To do: Using the material that follows, output exactly the lines from the one containing "Starting design, heavy and" through the one containing "The predicted pose", with both ends kept.

Data listing:
Segment Open

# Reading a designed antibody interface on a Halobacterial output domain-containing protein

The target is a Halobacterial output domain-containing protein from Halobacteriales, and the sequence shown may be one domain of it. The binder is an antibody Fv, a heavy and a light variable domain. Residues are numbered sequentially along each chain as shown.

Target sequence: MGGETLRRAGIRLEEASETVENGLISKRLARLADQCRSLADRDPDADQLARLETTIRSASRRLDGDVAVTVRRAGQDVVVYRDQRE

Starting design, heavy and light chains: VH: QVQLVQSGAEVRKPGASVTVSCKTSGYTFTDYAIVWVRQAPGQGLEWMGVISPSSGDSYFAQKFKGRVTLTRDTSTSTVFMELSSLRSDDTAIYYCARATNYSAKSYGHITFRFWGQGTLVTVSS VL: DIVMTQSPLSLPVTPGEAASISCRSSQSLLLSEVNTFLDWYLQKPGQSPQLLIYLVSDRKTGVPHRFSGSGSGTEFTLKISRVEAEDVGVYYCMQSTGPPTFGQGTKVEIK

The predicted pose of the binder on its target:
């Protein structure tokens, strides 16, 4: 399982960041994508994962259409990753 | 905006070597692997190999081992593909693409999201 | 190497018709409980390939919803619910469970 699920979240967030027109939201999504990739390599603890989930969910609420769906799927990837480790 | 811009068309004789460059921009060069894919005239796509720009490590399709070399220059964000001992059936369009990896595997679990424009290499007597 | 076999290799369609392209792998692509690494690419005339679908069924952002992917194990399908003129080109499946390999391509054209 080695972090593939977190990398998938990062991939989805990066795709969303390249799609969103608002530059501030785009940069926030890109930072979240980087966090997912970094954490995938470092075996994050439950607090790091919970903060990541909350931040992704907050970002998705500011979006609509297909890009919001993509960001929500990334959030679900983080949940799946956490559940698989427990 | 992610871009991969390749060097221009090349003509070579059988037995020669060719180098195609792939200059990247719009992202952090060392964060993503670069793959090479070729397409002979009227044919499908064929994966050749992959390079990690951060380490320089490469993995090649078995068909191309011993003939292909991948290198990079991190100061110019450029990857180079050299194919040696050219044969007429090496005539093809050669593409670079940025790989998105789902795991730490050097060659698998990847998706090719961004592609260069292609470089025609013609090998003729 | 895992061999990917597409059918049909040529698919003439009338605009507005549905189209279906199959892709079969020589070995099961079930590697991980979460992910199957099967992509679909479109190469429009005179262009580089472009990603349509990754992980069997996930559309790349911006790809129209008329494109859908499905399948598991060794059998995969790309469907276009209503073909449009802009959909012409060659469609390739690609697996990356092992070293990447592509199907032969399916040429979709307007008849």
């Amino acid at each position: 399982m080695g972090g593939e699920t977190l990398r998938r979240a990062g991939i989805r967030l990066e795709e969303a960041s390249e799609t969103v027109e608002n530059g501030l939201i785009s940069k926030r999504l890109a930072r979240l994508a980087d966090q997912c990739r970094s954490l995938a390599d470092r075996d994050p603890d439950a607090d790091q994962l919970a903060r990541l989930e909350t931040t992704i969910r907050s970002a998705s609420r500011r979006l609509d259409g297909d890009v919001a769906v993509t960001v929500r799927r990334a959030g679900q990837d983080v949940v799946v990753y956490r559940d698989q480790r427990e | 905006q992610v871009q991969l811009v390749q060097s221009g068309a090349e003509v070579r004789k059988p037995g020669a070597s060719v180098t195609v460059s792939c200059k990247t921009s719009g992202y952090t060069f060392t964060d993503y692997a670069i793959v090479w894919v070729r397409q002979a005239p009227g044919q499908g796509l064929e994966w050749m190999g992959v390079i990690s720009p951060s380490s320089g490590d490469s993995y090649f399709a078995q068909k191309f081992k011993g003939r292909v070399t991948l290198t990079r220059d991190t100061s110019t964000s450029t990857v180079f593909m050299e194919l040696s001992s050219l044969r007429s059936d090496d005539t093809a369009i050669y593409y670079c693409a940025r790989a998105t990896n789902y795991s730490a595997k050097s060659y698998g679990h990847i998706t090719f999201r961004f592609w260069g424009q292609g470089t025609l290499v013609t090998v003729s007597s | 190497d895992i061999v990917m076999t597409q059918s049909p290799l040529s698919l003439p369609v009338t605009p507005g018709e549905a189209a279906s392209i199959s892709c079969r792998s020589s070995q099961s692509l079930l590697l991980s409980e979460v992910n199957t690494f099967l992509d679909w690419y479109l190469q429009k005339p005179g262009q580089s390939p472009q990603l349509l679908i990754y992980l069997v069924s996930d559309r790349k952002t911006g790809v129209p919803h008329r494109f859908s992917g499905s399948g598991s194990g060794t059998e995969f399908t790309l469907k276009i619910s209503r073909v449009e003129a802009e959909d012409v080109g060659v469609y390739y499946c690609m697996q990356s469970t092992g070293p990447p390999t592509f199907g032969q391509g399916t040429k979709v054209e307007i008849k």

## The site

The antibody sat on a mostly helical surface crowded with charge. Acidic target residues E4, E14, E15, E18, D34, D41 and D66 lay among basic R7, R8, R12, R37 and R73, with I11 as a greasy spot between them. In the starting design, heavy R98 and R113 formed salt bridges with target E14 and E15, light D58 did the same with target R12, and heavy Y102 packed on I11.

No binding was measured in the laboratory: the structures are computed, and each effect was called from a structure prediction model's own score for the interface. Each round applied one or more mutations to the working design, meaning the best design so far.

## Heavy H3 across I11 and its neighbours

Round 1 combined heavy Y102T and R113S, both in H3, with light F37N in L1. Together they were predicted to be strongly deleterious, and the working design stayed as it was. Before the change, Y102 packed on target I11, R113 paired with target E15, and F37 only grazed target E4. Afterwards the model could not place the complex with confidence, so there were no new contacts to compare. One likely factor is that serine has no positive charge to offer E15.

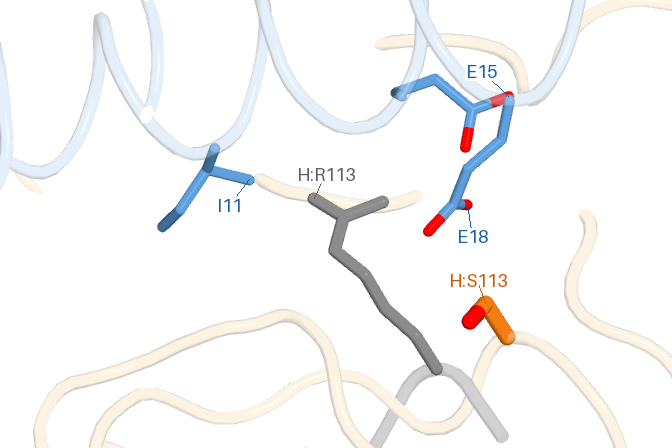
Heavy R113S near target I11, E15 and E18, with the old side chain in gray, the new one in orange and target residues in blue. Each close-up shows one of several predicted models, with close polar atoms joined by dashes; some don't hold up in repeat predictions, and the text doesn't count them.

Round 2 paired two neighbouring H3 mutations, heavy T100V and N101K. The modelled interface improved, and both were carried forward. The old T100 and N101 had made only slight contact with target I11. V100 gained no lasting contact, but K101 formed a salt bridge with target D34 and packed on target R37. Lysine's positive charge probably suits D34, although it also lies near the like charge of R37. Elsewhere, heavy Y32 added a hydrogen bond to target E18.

Segment Closed

Answer space:
Starting design, heavy and light chains: VH: QVQLVQSGAEVRKPGASVTVSCKTSGYTFTDYAIVWVRQAPGQGLEWMGVISPSSGDSYFAQKFKGRVTLTRDTSTSTVFMELSSLRSDDTAIYYCARATNYSAKSYGHITFRFWGQGTLVTVSS VL: DIVMTQSPLSLPVTPGEAASISCRSSQSLLLSEVNTFLDWYLQKPGQSPQLLIYLVSDRKTGVPHRFSGSGSGTEFTLKISRVEAEDVGVYYCMQSTGPPTFGQGTKVEIK

The predicted pose of the binder on its target:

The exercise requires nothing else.